Network Geometry and Complexity

Daan Mulder, Ginestra Bianconi

Published 2017-11-16Version 1

Recently higher order networks describing the interactions between two or more nodes are attracting large attention. Most notably higher order networks include simplicial complexes formed not only by nodes and links but also by triangles, tetrahedra, etc. glued along their faces. Simplicial complexes and in general higher order networks are able to characterize data as different as functional brain networks or collaboration networks beyond the framework of pairwise interactions. Interestingly higher order networks have a natural geometric interpretation and therefore constitute the natural way to explore the discrete network geometry of complex networks.
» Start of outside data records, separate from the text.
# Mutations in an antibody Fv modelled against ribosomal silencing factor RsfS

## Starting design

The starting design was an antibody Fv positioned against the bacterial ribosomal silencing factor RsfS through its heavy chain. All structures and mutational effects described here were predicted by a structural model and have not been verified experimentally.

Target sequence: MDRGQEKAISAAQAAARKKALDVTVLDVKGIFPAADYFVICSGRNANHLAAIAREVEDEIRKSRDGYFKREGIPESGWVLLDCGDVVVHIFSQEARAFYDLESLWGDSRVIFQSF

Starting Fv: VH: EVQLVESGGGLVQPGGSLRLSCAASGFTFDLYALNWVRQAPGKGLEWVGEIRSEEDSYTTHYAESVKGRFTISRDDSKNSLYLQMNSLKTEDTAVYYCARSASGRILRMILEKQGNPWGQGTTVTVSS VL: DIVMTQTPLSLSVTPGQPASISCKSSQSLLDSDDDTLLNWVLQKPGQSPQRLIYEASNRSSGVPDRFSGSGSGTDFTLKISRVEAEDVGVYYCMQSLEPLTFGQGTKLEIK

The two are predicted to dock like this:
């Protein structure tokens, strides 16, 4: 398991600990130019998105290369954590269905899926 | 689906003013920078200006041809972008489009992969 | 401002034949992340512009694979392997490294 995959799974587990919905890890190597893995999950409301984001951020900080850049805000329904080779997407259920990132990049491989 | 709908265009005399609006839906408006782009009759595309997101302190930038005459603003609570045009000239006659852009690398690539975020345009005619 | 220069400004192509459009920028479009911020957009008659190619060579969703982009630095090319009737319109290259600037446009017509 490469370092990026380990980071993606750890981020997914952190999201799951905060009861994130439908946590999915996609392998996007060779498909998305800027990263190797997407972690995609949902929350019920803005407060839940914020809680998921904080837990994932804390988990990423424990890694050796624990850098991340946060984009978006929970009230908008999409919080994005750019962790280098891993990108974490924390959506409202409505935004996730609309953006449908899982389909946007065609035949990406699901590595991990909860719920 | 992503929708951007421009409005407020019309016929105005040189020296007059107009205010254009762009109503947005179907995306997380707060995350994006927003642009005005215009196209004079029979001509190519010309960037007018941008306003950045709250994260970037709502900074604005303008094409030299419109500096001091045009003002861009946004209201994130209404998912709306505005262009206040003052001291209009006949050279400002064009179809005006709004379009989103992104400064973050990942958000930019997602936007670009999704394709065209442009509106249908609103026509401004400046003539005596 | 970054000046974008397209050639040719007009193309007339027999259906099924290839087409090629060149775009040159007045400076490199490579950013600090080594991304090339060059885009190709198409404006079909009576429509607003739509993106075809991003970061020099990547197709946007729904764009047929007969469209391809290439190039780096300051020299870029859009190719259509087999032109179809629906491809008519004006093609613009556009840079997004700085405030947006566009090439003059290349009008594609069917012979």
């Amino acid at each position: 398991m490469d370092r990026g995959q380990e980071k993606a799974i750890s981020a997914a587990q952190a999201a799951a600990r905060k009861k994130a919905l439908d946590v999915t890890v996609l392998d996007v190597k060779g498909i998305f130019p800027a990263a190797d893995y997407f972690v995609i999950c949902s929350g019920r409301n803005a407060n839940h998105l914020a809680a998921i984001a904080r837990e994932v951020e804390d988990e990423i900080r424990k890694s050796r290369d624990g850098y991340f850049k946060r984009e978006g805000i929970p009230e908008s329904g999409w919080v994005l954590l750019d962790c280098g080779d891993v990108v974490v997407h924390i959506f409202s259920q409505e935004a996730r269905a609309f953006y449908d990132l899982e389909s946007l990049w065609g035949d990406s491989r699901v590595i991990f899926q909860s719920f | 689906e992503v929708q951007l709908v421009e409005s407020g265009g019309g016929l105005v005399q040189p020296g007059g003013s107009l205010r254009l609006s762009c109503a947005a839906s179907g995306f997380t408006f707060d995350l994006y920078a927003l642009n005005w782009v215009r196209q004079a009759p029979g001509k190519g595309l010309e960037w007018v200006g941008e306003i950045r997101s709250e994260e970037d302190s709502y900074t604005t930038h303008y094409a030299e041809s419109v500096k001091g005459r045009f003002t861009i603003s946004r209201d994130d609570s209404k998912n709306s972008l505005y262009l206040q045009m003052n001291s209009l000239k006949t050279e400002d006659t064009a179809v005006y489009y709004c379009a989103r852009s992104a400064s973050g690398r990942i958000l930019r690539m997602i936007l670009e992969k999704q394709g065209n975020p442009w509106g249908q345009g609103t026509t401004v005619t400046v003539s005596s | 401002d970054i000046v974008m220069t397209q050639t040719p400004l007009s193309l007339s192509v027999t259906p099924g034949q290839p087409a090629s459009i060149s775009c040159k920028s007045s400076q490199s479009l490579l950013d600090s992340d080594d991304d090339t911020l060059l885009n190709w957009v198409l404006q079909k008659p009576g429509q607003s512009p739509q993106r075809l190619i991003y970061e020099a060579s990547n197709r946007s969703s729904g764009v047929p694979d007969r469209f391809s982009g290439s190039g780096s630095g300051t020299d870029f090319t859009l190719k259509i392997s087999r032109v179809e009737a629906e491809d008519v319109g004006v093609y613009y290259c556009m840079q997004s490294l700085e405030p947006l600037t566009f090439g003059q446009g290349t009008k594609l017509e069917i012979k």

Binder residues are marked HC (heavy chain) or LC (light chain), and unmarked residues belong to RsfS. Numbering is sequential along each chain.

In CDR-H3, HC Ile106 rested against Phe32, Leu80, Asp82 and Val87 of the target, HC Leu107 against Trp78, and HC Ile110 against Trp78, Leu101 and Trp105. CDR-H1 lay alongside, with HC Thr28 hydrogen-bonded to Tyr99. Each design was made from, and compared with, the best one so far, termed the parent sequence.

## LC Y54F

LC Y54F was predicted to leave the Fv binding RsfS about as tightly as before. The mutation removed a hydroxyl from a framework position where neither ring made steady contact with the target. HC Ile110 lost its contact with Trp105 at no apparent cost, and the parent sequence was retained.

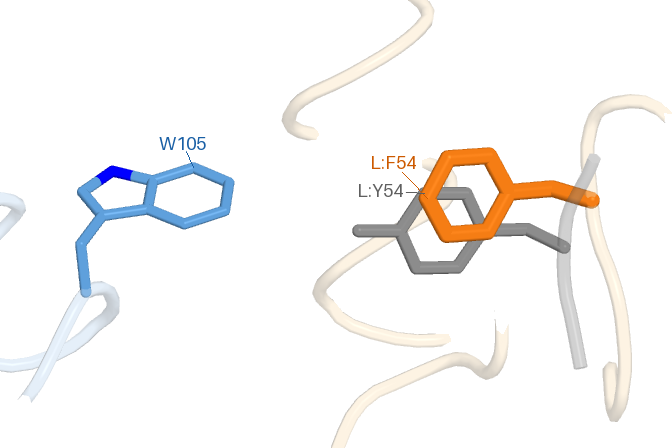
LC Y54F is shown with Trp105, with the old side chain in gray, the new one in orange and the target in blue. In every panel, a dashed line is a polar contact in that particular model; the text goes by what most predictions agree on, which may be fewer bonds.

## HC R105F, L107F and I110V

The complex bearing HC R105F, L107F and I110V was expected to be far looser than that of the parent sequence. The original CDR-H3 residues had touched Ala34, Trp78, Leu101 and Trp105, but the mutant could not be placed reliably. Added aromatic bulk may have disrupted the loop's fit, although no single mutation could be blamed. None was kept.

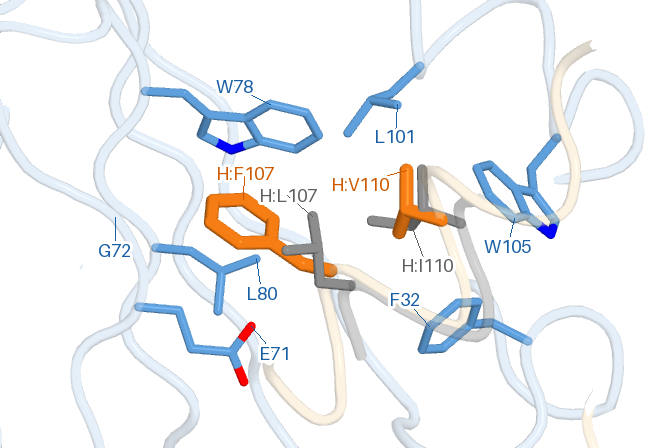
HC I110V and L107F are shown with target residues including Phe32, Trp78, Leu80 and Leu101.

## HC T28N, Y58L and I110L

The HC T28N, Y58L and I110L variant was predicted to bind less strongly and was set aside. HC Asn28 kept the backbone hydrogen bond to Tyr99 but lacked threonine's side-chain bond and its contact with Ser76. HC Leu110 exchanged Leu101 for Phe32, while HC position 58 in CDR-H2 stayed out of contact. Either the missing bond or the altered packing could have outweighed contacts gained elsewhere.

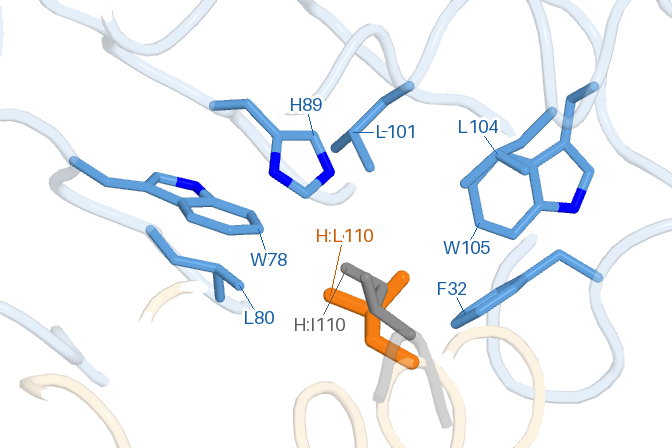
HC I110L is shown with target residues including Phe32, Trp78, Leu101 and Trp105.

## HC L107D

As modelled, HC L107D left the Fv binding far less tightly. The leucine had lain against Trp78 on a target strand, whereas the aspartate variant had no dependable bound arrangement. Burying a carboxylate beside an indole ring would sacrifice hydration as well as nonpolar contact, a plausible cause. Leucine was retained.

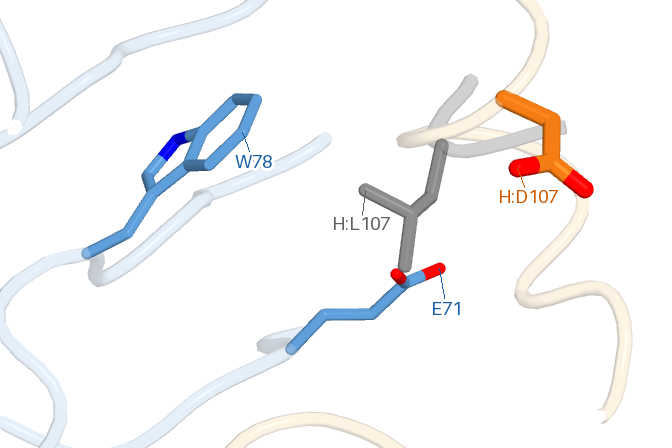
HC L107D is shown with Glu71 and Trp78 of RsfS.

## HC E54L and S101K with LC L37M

Here we investigate the rich interplay between emergent network geometry of higher order networks and their complexity in the framework of a non-equilibrium model called Network Geometry with Flavor. This model originally proposed for capturing the evolution of simplicial complexes is here extended in order to capture higher order networks formed not only by simplices but by any type of regular polytope. We reveal the interplay between complexity and geometry of the higher-order networks by studying the emergent community structure and the dependence of the degree distribution on the dimension and the nature of the regular polytope forming the building blocks of the networked structure. Additionally we discuss the underlying hyperbolic nature of the emergent geometry and we relate the spectral dimension of the higher-order network to the dimension and nature of its building blocks.